▶ _Task objective_: In the records below, find the line that contains "User: The target" and the line that contains "16, 4: 399953609905919540081995975030990779", then retype exactly those two lines and every line between them.

Extracted records:
◇ ◇ ◇ ◇ ◇

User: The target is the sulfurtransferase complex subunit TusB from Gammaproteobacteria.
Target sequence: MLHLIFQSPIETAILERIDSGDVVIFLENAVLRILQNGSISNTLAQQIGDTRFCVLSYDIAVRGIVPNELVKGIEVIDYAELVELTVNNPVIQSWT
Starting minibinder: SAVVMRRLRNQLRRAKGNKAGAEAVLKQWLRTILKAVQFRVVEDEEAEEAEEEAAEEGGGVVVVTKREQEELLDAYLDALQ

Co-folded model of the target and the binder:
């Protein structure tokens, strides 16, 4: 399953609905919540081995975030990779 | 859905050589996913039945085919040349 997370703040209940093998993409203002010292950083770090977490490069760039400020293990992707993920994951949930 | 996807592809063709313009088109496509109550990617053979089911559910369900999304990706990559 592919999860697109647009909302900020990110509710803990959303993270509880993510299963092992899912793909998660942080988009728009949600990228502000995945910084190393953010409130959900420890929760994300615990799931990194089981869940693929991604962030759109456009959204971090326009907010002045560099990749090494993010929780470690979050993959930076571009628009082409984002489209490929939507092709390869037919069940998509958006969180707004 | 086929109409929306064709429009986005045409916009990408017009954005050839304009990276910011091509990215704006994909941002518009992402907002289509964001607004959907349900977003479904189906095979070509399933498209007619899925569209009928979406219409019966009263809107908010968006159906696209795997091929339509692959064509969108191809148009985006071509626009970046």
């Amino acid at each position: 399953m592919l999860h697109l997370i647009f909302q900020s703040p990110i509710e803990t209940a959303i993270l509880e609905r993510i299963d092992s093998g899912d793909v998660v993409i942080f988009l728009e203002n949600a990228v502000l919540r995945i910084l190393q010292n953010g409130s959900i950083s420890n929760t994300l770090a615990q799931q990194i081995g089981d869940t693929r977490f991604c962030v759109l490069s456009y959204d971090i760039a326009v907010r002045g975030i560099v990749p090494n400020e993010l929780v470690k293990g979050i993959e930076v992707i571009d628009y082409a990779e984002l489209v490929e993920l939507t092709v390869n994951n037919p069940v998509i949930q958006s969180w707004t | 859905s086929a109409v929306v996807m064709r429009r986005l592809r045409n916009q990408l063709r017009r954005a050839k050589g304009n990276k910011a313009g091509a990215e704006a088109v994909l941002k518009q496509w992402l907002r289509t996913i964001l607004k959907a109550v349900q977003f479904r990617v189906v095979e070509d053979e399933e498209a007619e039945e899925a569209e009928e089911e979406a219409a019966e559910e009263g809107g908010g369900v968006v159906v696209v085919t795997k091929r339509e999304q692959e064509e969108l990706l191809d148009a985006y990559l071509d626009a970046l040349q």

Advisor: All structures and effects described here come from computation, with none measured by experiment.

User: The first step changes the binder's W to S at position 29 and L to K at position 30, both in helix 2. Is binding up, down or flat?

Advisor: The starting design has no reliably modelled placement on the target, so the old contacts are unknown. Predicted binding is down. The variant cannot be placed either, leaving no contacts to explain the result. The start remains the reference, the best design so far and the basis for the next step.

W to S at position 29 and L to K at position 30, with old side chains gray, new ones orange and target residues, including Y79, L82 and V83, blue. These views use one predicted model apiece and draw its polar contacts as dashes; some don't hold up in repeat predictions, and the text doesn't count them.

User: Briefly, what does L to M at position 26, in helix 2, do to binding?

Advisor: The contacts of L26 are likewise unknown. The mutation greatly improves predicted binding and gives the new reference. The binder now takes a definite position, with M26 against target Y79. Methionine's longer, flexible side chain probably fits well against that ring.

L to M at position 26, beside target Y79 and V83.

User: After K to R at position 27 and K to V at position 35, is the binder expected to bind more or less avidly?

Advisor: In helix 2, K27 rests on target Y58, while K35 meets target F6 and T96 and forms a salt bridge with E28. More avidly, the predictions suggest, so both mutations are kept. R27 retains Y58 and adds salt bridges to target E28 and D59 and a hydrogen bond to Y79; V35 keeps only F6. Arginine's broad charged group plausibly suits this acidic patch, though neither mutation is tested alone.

◇ ◇ ◇ ◇ ◇

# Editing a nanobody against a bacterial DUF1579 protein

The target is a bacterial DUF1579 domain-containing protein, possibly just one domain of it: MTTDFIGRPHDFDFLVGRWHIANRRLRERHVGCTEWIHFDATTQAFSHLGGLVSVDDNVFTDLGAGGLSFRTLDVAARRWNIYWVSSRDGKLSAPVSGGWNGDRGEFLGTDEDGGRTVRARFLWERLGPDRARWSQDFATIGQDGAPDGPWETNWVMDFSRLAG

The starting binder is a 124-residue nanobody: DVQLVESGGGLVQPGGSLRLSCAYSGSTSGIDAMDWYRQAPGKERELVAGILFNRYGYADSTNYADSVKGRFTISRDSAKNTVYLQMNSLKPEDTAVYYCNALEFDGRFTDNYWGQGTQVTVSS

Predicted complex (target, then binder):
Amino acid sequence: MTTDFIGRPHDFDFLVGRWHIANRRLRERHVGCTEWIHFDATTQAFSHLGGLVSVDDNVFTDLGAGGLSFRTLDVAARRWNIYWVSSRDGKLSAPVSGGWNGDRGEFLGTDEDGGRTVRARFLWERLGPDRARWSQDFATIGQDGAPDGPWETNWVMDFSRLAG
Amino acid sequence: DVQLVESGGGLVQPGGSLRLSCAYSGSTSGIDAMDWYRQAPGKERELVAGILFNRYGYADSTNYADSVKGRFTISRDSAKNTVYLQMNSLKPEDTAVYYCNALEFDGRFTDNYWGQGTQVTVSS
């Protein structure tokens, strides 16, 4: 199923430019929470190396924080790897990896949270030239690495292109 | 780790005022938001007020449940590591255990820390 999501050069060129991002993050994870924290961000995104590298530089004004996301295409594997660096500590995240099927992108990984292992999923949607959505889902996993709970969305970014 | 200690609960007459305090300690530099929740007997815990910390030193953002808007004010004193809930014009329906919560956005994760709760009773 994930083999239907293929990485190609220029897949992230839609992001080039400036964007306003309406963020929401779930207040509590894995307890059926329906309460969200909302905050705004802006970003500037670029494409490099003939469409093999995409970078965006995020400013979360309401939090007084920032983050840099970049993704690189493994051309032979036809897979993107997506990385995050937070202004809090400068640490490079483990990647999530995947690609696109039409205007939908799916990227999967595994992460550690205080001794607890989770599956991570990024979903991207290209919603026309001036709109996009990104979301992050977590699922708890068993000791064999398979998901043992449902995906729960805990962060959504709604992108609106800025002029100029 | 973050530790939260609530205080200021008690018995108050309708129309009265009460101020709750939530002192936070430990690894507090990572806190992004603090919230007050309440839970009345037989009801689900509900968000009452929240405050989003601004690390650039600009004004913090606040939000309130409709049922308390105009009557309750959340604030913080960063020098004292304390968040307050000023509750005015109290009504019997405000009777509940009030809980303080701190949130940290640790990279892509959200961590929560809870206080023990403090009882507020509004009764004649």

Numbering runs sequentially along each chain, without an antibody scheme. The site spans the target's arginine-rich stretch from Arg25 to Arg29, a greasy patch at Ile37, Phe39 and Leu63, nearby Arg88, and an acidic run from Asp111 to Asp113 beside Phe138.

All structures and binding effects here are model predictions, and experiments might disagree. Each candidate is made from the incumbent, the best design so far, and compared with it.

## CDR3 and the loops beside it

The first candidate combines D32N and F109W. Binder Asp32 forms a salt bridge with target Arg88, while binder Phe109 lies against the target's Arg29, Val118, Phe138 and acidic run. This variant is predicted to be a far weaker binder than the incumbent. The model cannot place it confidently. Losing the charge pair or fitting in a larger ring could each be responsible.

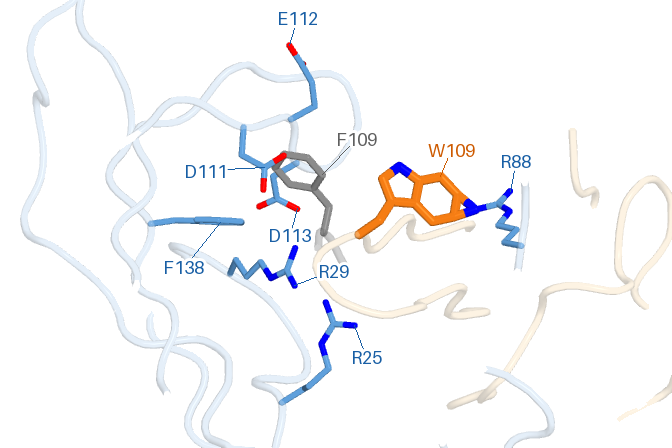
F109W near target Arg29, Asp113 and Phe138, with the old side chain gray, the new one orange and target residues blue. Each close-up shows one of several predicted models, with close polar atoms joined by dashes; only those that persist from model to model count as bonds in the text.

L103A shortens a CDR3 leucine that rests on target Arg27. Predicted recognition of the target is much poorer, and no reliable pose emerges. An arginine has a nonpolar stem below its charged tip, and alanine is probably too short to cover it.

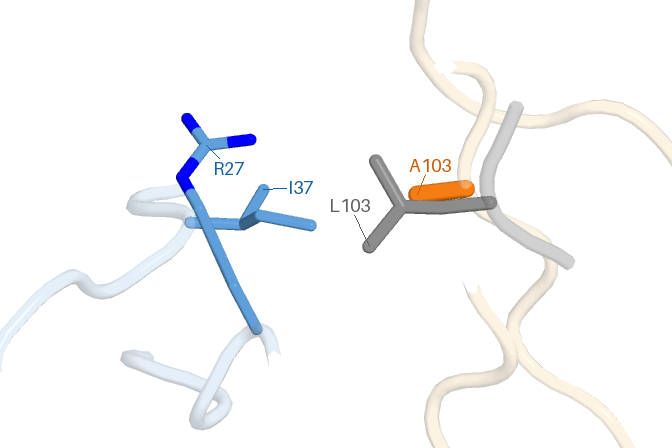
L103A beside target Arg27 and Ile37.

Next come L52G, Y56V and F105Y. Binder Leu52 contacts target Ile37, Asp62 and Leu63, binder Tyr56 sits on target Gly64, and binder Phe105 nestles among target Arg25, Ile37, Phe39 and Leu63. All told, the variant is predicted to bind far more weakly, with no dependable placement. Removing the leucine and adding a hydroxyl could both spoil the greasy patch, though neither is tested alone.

◇ ◇ ◇ ◇ ◇

▶ _Task output_:
User: The target is the sulfurtransferase complex subunit TusB from Gammaproteobacteria.
Target sequence: MLHLIFQSPIETAILERIDSGDVVIFLENAVLRILQNGSISNTLAQQIGDTRFCVLSYDIAVRGIVPNELVKGIEVIDYAELVELTVNNPVIQSWT
Starting minibinder: SAVVMRRLRNQLRRAKGNKAGAEAVLKQWLRTILKAVQFRVVEDEEAEEAEEEAAEEGGGVVVVTKREQEELLDAYLDALQ

Co-folded model of the target and the binder:
């Protein structure tokens, strides 16, 4: 399953609905919540081995975030990779 | 859905050589996913039945085919040349 997370703040209940093998993409203002010292950083770090977490490069760039400020293990992707993920994951949930 | 996807592809063709313009088109496509109550990617053979089911559910369900999304990706990559 592919999860697109647009909302900020990110509710803990959303993270509880993510299963092992899912793909998660942080988009728009949600990228502000995945910084190393953010409130959900420890929760994300615990799931990194089981869940693929991604962030759109456009959204971090326009907010002045560099990749090494993010929780470690979050993959930076571009628009082409984002489209490929939507092709390869037919069940998509958006969180707004 | 086929109409929306064709429009986005045409916009990408017009954005050839304009990276910011091509990215704006994909941002518009992402907002289509964001607004959907349900977003479904189906095979070509399933498209007619899925569209009928979406219409019966009263809107908010968006159906696209795997091929339509692959064509969108191809148009985006071509626009970046």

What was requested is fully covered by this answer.